[Records from a collection]
....
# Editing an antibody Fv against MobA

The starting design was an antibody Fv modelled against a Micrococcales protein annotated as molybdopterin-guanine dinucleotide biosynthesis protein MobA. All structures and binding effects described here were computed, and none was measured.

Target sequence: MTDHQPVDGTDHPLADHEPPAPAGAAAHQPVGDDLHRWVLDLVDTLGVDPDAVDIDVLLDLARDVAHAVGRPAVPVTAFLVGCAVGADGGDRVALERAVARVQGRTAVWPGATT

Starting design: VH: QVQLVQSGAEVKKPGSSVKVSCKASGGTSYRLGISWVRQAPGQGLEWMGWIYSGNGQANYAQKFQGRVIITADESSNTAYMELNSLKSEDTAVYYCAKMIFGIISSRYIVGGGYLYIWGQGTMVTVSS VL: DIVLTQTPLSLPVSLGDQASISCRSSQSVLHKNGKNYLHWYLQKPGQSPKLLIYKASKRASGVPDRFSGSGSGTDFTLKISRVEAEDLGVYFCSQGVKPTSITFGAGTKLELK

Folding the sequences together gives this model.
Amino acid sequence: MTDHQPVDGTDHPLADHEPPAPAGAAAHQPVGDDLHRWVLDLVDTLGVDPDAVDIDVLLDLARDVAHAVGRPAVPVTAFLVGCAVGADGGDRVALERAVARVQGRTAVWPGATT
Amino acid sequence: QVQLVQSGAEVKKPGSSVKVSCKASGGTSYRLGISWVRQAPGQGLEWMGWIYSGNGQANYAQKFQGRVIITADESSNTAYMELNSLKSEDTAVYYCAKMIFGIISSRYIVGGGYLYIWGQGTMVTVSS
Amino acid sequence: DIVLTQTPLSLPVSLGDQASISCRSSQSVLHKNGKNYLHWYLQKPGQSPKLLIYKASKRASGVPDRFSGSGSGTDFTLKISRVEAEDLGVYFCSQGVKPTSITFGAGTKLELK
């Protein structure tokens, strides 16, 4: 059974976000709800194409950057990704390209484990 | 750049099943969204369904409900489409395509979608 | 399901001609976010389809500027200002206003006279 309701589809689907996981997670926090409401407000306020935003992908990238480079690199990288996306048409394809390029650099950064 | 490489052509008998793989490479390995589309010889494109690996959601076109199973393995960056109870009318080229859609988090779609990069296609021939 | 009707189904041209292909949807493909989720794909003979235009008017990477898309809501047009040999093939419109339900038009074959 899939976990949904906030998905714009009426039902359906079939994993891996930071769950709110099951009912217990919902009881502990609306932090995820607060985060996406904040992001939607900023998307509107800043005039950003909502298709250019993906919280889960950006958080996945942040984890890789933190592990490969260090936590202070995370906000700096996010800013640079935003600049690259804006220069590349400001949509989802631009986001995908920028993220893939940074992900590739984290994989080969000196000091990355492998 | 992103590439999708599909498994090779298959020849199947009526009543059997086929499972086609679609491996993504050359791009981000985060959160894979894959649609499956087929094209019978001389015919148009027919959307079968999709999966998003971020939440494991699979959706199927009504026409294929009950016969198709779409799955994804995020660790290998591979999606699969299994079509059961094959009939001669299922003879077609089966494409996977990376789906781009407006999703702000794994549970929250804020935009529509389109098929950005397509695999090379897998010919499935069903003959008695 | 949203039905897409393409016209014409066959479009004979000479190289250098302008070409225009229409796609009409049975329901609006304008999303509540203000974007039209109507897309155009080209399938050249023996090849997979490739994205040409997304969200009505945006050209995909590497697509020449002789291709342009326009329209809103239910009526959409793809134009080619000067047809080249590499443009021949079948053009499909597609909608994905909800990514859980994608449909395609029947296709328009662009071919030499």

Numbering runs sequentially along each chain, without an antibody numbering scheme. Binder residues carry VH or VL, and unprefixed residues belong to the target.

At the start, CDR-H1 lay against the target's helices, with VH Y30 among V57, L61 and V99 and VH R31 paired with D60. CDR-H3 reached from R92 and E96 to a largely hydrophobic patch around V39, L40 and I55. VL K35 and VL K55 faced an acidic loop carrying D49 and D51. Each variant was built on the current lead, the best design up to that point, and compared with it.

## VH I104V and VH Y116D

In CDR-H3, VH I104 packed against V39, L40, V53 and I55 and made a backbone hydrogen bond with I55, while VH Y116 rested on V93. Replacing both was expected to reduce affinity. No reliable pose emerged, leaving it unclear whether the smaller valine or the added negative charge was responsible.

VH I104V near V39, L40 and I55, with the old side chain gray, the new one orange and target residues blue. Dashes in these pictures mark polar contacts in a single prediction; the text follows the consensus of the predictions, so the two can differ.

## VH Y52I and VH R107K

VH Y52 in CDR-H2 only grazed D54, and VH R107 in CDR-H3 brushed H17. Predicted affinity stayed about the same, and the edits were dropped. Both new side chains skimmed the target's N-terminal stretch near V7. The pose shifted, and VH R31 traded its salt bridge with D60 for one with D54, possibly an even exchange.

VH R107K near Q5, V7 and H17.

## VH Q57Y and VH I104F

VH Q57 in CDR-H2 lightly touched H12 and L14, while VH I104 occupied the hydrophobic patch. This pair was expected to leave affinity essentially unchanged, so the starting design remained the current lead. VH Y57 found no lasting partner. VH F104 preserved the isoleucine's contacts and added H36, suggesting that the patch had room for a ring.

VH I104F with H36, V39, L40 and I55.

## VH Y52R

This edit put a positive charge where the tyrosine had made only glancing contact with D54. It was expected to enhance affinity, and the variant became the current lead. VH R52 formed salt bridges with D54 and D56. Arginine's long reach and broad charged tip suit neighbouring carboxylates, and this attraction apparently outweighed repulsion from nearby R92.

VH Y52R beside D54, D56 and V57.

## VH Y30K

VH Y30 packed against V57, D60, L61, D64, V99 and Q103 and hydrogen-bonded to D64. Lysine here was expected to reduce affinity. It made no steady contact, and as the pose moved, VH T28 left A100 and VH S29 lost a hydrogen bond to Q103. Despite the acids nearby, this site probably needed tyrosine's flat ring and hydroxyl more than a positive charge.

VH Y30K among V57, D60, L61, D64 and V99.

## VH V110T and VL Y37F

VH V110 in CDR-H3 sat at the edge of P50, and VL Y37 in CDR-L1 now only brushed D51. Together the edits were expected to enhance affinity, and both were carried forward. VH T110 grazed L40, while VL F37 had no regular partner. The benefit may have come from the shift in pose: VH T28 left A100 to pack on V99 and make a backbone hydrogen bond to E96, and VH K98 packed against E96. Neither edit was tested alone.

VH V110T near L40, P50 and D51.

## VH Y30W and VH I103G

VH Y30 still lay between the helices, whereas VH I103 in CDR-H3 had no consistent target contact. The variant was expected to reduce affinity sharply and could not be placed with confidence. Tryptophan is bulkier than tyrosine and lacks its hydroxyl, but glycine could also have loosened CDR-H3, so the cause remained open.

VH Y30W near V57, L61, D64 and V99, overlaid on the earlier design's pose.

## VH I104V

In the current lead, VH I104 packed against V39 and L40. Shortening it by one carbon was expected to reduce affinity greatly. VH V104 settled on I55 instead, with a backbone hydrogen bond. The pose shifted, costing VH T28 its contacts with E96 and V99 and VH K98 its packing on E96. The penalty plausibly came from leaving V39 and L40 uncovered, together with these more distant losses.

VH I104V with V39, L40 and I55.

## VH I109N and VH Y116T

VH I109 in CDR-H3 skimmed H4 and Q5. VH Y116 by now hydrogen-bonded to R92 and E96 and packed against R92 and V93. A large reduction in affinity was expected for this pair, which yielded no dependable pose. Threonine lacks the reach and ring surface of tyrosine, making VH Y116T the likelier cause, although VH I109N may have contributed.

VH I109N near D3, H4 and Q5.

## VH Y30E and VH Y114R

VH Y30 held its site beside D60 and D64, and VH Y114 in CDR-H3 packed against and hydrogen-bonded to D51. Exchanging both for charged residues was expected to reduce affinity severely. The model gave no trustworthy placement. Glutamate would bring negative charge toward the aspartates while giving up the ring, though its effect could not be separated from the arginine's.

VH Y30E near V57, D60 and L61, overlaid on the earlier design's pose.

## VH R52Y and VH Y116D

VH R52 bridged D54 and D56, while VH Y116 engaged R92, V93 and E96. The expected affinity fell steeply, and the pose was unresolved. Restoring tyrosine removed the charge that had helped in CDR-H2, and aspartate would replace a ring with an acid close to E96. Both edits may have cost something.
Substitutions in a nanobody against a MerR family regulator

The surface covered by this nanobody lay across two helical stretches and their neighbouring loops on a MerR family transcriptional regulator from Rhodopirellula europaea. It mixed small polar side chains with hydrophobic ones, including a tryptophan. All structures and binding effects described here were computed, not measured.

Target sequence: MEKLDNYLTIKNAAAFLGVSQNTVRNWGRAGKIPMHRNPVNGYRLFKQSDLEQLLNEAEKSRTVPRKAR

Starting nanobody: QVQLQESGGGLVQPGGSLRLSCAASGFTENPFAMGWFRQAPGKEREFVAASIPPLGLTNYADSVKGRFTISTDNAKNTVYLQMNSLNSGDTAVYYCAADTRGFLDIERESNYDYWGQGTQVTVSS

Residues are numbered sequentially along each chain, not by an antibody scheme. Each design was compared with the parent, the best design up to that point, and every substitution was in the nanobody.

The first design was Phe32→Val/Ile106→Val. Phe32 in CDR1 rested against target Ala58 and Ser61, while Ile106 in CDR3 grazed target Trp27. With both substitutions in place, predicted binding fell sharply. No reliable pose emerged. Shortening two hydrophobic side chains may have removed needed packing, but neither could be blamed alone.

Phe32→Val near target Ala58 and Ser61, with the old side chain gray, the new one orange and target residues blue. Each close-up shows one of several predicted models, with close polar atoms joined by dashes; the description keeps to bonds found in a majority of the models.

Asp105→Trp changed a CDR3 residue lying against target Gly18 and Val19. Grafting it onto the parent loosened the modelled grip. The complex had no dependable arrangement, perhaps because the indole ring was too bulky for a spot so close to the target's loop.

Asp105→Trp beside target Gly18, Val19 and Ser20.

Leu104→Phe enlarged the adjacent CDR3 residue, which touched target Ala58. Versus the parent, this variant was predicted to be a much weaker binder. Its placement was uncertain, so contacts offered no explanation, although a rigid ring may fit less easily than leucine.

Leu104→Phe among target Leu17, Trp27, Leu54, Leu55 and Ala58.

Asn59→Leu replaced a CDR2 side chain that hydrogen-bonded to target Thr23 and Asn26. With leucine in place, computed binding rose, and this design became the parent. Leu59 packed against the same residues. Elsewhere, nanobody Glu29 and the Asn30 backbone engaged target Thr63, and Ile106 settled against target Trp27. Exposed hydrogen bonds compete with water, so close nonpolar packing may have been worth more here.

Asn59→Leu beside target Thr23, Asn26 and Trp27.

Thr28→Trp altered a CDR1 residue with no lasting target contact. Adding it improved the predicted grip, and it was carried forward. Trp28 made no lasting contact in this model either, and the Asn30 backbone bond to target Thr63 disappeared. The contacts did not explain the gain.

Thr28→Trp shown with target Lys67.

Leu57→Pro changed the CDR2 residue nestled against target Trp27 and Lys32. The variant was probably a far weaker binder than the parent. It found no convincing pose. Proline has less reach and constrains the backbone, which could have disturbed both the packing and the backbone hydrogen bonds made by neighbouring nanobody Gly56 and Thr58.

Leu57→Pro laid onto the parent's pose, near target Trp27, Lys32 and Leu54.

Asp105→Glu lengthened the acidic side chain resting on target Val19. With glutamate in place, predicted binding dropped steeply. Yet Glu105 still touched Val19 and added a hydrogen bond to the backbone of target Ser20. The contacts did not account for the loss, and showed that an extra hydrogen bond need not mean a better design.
....
EXERCISE AIM
Which lines run from the one holding "Substitutions in a" through the one holding "Residues are numbered" in the records above? Repeat them exactly, both included, and nothing more.

SOLUTION BELOW
Substitutions in a nanobody against a MerR family regulator

The surface covered by this nanobody lay across two helical stretches and their neighbouring loops on a MerR family transcriptional regulator from Rhodopirellula europaea. It mixed small polar side chains with hydrophobic ones, including a tryptophan. All structures and binding effects described here were computed, not measured.

Target sequence: MEKLDNYLTIKNAAAFLGVSQNTVRNWGRAGKIPMHRNPVNGYRLFKQSDLEQLLNEAEKSRTVPRKAR

Starting nanobody: QVQLQESGGGLVQPGGSLRLSCAASGFTENPFAMGWFRQAPGKEREFVAASIPPLGLTNYADSVKGRFTISTDNAKNTVYLQMNSLNSGDTAVYYCAADTRGFLDIERESNYDYWGQGTQVTVSS

Residues are numbered sequentially along each chain, not by an antibody scheme. Each design was compared with the parent, the best design up to that point, and every substitution was in the nanobody.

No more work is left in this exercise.